Cataract
What is weird about this word is not its two senses — a large waterfall and a medical condition of the eye — as they’re both well known, but why one word should have ended up with two such dissimilar meanings.
The origin in both cases is the Greek kataraktes, meaning something that is rushing or swooping down. It’s a derivative of katarassein, from kata– “down” plus arassein “strike, smash”. We have several words in English whose first element comes from kata–, including cataclysm, catapult, catalepsy, catalogue and catastrophe.
One sort of cataract ...
The Greek word became applied to a number of things that rush down, including a swooping bird and a waterfall. It was transferred into Latin in the form cataracta and in that language could refer to a waterfall, a flood-gate or a portcullis (the vertical grated gate to a castle that ran in grooves in the wall and which could be dropped very rapidly to bar entrance). The earliest use in English was to “the cataracts of heaven”, a now obsolete reference to the flood-gates that were supposed to keep back the rain. It was soon after applied to a large waterfall, strictly one in which the water plummets over a precipice; this came from a Latin use of the word to describe the Cataracts of the Nile. English also used it, but rarely, to refer to a portcullis, and sometimes to a window grating.
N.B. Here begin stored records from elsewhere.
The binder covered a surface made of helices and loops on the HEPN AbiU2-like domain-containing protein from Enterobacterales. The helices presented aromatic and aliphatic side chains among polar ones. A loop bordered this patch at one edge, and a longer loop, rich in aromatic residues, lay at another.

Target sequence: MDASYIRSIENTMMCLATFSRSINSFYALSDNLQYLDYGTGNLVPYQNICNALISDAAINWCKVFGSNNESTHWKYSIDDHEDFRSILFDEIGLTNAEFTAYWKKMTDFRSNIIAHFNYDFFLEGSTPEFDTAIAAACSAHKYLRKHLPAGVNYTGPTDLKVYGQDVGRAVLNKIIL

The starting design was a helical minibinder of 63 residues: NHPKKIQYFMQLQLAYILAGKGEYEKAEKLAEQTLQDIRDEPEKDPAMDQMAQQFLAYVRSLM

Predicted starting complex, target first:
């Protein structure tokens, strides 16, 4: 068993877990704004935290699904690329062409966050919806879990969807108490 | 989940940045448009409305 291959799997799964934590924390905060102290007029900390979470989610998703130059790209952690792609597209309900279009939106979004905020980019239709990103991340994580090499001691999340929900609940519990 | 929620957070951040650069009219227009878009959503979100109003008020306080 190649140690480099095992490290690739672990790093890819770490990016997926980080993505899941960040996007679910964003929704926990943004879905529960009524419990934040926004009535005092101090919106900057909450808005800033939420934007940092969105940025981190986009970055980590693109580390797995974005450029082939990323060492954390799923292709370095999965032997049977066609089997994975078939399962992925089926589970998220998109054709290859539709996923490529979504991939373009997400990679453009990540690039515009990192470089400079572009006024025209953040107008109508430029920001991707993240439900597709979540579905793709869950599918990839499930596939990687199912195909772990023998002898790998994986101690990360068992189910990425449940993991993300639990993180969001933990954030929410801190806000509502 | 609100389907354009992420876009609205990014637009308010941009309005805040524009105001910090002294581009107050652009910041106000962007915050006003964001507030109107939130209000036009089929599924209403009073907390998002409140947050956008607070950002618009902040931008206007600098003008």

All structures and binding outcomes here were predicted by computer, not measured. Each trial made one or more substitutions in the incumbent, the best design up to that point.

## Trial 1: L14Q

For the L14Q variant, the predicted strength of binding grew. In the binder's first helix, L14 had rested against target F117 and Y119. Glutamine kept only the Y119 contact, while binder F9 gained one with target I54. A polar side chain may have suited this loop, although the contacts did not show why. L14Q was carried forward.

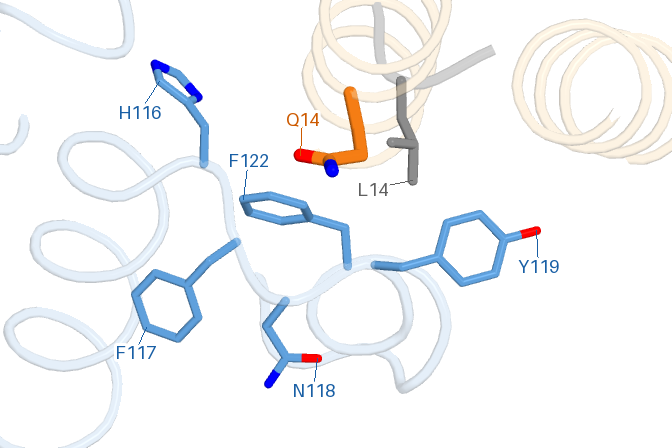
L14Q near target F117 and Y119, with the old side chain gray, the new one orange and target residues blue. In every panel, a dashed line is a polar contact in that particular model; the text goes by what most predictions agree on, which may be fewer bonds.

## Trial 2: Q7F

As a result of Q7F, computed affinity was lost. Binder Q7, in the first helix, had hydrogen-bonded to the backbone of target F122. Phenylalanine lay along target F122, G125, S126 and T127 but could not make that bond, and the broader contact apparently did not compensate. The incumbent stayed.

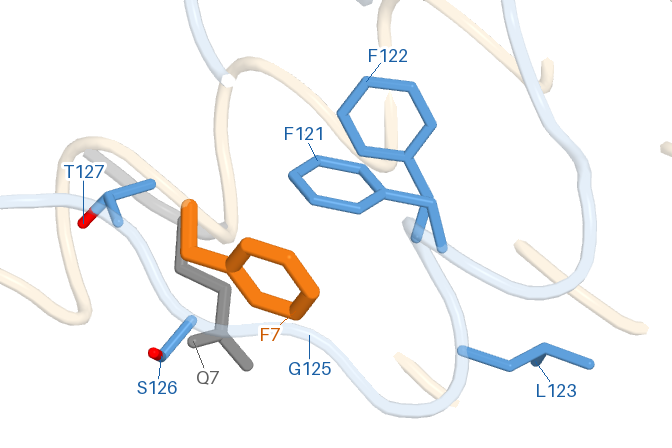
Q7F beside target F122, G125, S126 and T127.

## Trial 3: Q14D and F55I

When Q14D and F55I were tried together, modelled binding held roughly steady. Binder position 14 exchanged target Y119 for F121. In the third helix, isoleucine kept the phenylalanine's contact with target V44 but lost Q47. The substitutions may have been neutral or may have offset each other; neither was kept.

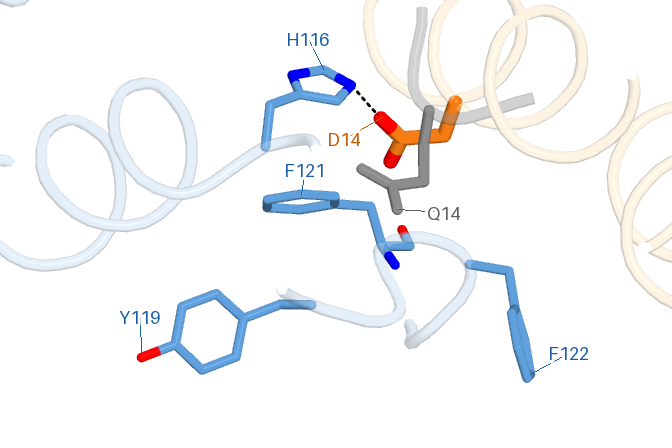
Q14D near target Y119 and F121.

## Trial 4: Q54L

From about the middle of the sixteenth century, cataract also began to be applied to the medical condition in which the lens of the eye goes progressively opaque. It seems that doctors were using the word as a simile for something that stopped light entering the eye. An older expression for the same condition was web in the eye, so the name was most likely derived from the barred structure of the portcullis or window grating, rather than as a physical barrier. It sounds improbable, but nobody seems to have come up with a better explanation.